▶ [Work required]: Return the listing exactly. Keep no pictures.

Segment Start: Recorded data

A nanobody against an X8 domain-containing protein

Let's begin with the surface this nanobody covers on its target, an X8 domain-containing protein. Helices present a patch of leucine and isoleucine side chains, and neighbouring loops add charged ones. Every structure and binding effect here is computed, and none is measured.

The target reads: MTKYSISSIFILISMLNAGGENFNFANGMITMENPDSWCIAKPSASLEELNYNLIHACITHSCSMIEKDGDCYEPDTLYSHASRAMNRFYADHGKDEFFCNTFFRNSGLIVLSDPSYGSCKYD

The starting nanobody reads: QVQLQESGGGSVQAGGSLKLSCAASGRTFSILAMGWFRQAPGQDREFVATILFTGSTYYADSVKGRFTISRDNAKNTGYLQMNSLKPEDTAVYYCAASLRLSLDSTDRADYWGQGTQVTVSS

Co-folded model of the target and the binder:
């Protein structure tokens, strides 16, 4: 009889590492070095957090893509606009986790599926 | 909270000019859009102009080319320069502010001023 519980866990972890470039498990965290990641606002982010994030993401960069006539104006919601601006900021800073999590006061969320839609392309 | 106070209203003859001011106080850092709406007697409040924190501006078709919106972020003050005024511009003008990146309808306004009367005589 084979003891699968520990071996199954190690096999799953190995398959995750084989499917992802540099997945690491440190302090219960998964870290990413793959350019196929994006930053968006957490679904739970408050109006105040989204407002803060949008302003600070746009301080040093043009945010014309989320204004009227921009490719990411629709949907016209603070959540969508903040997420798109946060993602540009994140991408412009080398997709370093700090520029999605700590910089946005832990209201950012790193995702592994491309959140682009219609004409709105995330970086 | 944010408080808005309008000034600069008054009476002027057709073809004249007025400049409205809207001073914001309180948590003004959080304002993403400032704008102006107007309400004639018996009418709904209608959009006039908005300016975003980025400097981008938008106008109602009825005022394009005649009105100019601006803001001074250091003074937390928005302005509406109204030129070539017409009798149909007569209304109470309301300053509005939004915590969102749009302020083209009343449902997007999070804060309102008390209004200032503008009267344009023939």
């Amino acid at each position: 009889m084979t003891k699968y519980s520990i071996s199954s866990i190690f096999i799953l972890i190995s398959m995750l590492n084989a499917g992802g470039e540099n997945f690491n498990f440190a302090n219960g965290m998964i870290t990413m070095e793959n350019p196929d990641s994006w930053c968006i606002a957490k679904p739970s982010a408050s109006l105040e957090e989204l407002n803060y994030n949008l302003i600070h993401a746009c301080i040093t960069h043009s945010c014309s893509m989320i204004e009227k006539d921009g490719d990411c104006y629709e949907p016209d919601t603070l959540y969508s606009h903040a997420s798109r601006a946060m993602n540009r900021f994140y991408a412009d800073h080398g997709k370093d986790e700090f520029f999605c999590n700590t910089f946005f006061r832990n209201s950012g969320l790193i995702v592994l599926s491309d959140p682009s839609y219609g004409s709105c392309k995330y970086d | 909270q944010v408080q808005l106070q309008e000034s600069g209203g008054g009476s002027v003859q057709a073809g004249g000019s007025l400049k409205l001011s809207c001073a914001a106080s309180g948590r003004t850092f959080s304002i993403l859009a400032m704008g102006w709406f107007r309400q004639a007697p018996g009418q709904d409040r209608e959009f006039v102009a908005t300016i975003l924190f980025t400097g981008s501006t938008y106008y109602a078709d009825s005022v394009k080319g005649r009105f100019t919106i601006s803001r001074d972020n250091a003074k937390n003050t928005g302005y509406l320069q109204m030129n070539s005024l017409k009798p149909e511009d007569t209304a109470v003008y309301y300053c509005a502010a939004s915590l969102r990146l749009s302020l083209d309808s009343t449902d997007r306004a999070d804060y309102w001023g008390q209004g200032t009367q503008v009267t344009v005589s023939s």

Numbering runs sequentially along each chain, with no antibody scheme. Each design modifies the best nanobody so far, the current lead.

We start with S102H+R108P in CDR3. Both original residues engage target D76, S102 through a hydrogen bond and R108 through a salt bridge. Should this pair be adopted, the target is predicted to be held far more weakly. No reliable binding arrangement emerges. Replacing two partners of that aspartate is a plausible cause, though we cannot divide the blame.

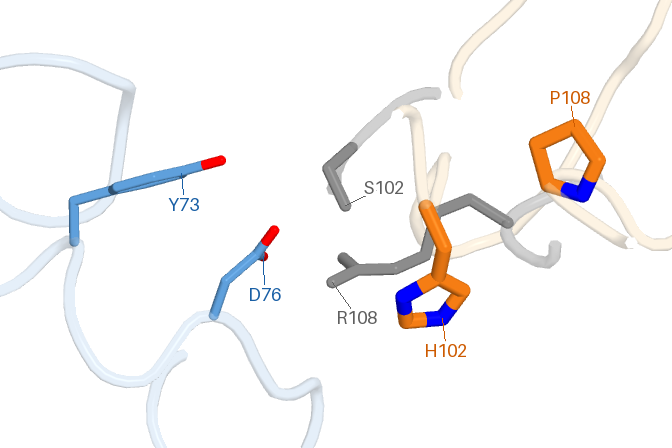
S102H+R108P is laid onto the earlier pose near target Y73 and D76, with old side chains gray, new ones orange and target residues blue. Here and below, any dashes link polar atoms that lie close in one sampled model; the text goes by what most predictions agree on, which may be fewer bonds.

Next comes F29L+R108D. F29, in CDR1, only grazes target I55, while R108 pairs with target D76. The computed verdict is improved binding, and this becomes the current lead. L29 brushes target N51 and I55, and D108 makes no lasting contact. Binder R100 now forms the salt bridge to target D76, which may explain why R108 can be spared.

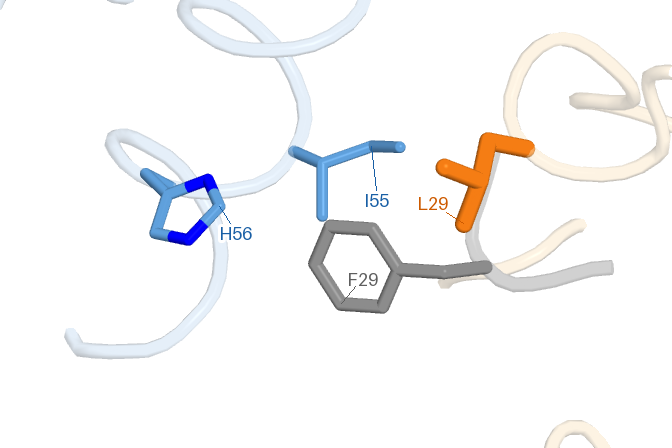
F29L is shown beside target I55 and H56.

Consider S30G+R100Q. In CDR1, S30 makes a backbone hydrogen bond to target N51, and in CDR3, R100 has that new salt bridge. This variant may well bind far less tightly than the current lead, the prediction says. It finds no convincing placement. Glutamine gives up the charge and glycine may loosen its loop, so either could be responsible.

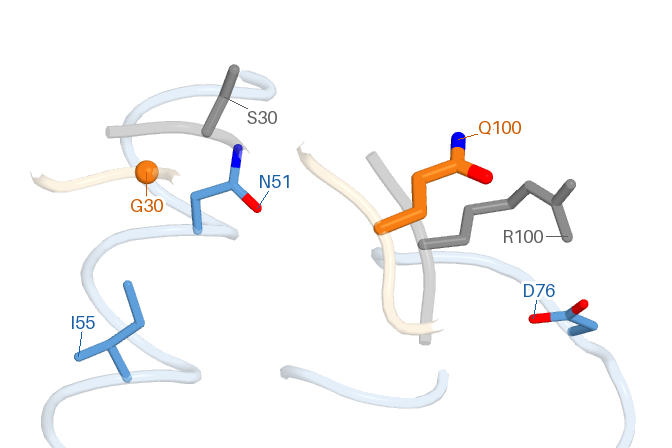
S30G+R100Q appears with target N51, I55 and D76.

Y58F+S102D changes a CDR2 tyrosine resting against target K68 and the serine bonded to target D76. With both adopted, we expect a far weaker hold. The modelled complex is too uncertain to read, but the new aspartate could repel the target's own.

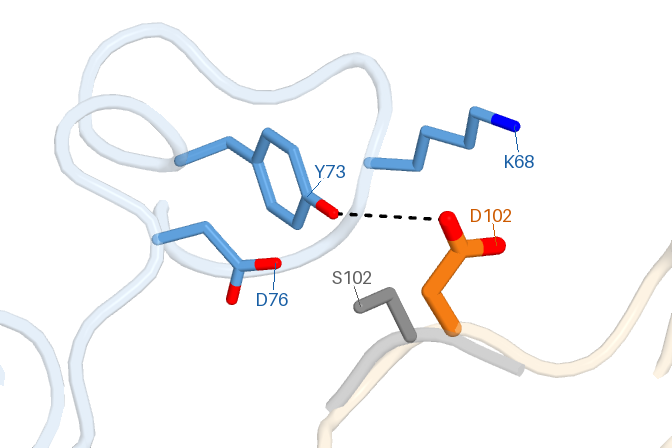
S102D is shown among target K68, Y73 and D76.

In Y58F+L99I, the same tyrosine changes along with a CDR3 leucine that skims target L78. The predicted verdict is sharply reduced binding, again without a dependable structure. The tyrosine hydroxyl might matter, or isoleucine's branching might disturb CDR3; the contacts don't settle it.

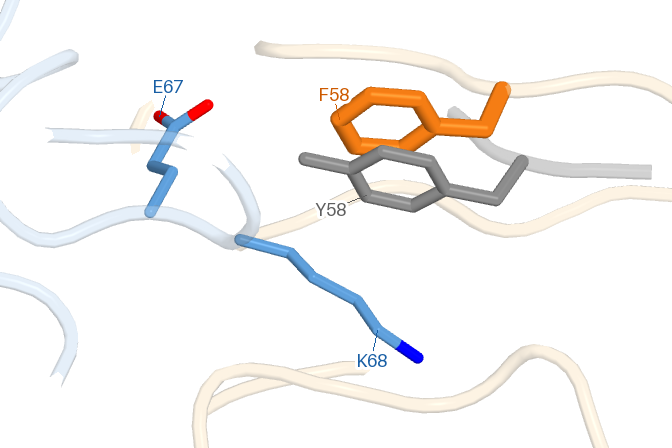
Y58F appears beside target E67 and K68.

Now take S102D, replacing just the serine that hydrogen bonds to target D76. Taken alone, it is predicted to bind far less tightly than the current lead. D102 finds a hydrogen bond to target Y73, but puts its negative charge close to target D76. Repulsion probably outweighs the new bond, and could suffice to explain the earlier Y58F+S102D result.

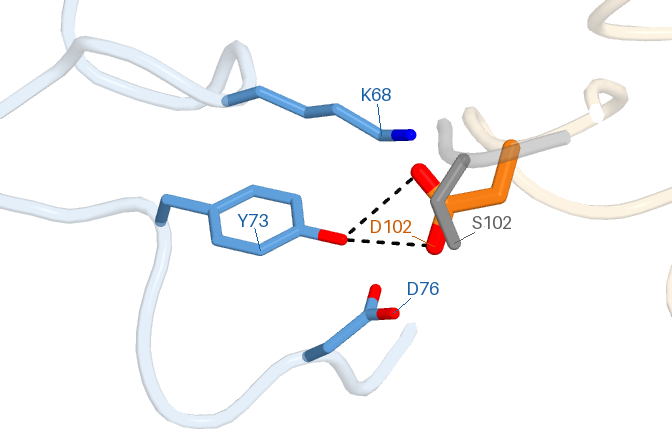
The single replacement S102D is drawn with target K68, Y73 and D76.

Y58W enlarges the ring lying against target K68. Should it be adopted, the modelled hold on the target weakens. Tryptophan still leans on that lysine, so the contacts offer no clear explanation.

Segment End: Recorded data

▶ [Answer section]:
A nanobody against an X8 domain-containing protein

Let's begin with the surface this nanobody covers on its target, an X8 domain-containing protein. Helices present a patch of leucine and isoleucine side chains, and neighbouring loops add charged ones. Every structure and binding effect here is computed, and none is measured.

The target reads: MTKYSISSIFILISMLNAGGENFNFANGMITMENPDSWCIAKPSASLEELNYNLIHACITHSCSMIEKDGDCYEPDTLYSHASRAMNRFYADHGKDEFFCNTFFRNSGLIVLSDPSYGSCKYD

The starting nanobody reads: QVQLQESGGGSVQAGGSLKLSCAASGRTFSILAMGWFRQAPGQDREFVATILFTGSTYYADSVKGRFTISRDNAKNTGYLQMNSLKPEDTAVYYCAASLRLSLDSTDRADYWGQGTQVTVSS

Co-folded model of the target and the binder:
């Protein structure tokens, strides 16, 4: 009889590492070095957090893509606009986790599926 | 909270000019859009102009080319320069502010001023 519980866990972890470039498990965290990641606002982010994030993401960069006539104006919601601006900021800073999590006061969320839609392309 | 106070209203003859001011106080850092709406007697409040924190501006078709919106972020003050005024511009003008990146309808306004009367005589 084979003891699968520990071996199954190690096999799953190995398959995750084989499917992802540099997945690491440190302090219960998964870290990413793959350019196929994006930053968006957490679904739970408050109006105040989204407002803060949008302003600070746009301080040093043009945010014309989320204004009227921009490719990411629709949907016209603070959540969508903040997420798109946060993602540009994140991408412009080398997709370093700090520029999605700590910089946005832990209201950012790193995702592994491309959140682009219609004409709105995330970086 | 944010408080808005309008000034600069008054009476002027057709073809004249007025400049409205809207001073914001309180948590003004959080304002993403400032704008102006107007309400004639018996009418709904209608959009006039908005300016975003980025400097981008938008106008109602009825005022394009005649009105100019601006803001001074250091003074937390928005302005509406109204030129070539017409009798149909007569209304109470309301300053509005939004915590969102749009302020083209009343449902997007999070804060309102008390209004200032503008009267344009023939």
């Amino acid at each position: 009889m084979t003891k699968y519980s520990i071996s199954s866990i190690f096999i799953l972890i190995s398959m995750l590492n084989a499917g992802g470039e540099n997945f690491n498990f440190a302090n219960g965290m998964i870290t990413m070095e793959n350019p196929d990641s994006w930053c968006i606002a957490k679904p739970s982010a408050s109006l105040e957090e989204l407002n803060y994030n949008l302003i600070h993401a746009c301080i040093t960069h043009s945010c014309s893509m989320i204004e009227k006539d921009g490719d990411c104006y629709e949907p016209d919601t603070l959540y969508s606009h903040a997420s798109r601006a946060m993602n540009r900021f994140y991408a412009d800073h080398g997709k370093d986790e700090f520029f999605c999590n700590t910089f946005f006061r832990n209201s950012g969320l790193i995702v592994l599926s491309d959140p682009s839609y219609g004409s709105c392309k995330y970086d | 909270q944010v408080q808005l106070q309008e000034s600069g209203g008054g009476s002027v003859q057709a073809g004249g000019s007025l400049k409205l001011s809207c001073a914001a106080s309180g948590r003004t850092f959080s304002i993403l859009a400032m704008g102006w709406f107007r309400q004639a007697p018996g009418q709904d409040r209608e959009f006039v102009a908005t300016i975003l924190f980025t400097g981008s501006t938008y106008y109602a078709d009825s005022v394009k080319g005649r009105f100019t919106i601006s803001r001074d972020n250091a003074k937390n003050t928005g302005y509406l320069q109204m030129n070539s005024l017409k009798p149909e511009d007569t209304a109470v003008y309301y300053c509005a502010a939004s915590l969102r990146l749009s302020l083209d309808s009343t449902d997007r306004a999070d804060y309102w001023g008390q209004g200032t009367q503008v009267t344009v005589s023939s």

Numbering runs sequentially along each chain, with no antibody scheme. Each design modifies the best nanobody so far, the current lead.

We start with S102H+R108P in CDR3. Both original residues engage target D76, S102 through a hydrogen bond and R108 through a salt bridge. Should this pair be adopted, the target is predicted to be held far more weakly. No reliable binding arrangement emerges. Replacing two partners of that aspartate is a plausible cause, though we cannot divide the blame.

S102H+R108P is laid onto the earlier pose near target Y73 and D76, with old side chains gray, new ones orange and target residues blue. Here and below, any dashes link polar atoms that lie close in one sampled model; the text goes by what most predictions agree on, which may be fewer bonds.

Next comes F29L+R108D. F29, in CDR1, only grazes target I55, while R108 pairs with target D76. The computed verdict is improved binding, and this becomes the current lead. L29 brushes target N51 and I55, and D108 makes no lasting contact. Binder R100 now forms the salt bridge to target D76, which may explain why R108 can be spared.

F29L is shown beside target I55 and H56.

Consider S30G+R100Q. In CDR1, S30 makes a backbone hydrogen bond to target N51, and in CDR3, R100 has that new salt bridge. This variant may well bind far less tightly than the current lead, the prediction says. It finds no convincing placement. Glutamine gives up the charge and glycine may loosen its loop, so either could be responsible.

S30G+R100Q appears with target N51, I55 and D76.

Y58F+S102D changes a CDR2 tyrosine resting against target K68 and the serine bonded to target D76. With both adopted, we expect a far weaker hold. The modelled complex is too uncertain to read, but the new aspartate could repel the target's own.

S102D is shown among target K68, Y73 and D76.

In Y58F+L99I, the same tyrosine changes along with a CDR3 leucine that skims target L78. The predicted verdict is sharply reduced binding, again without a dependable structure. The tyrosine hydroxyl might matter, or isoleucine's branching might disturb CDR3; the contacts don't settle it.

Y58F appears beside target E67 and K68.

Now take S102D, replacing just the serine that hydrogen bonds to target D76. Taken alone, it is predicted to bind far less tightly than the current lead. D102 finds a hydrogen bond to target Y73, but puts its negative charge close to target D76. Repulsion probably outweighs the new bond, and could suffice to explain the earlier Y58F+S102D result.

The single replacement S102D is drawn with target K68, Y73 and D76.

Y58W enlarges the ring lying against target K68. Should it be adopted, the modelled hold on the target weakens. Tryptophan still leans on that lysine, so the contacts offer no clear explanation.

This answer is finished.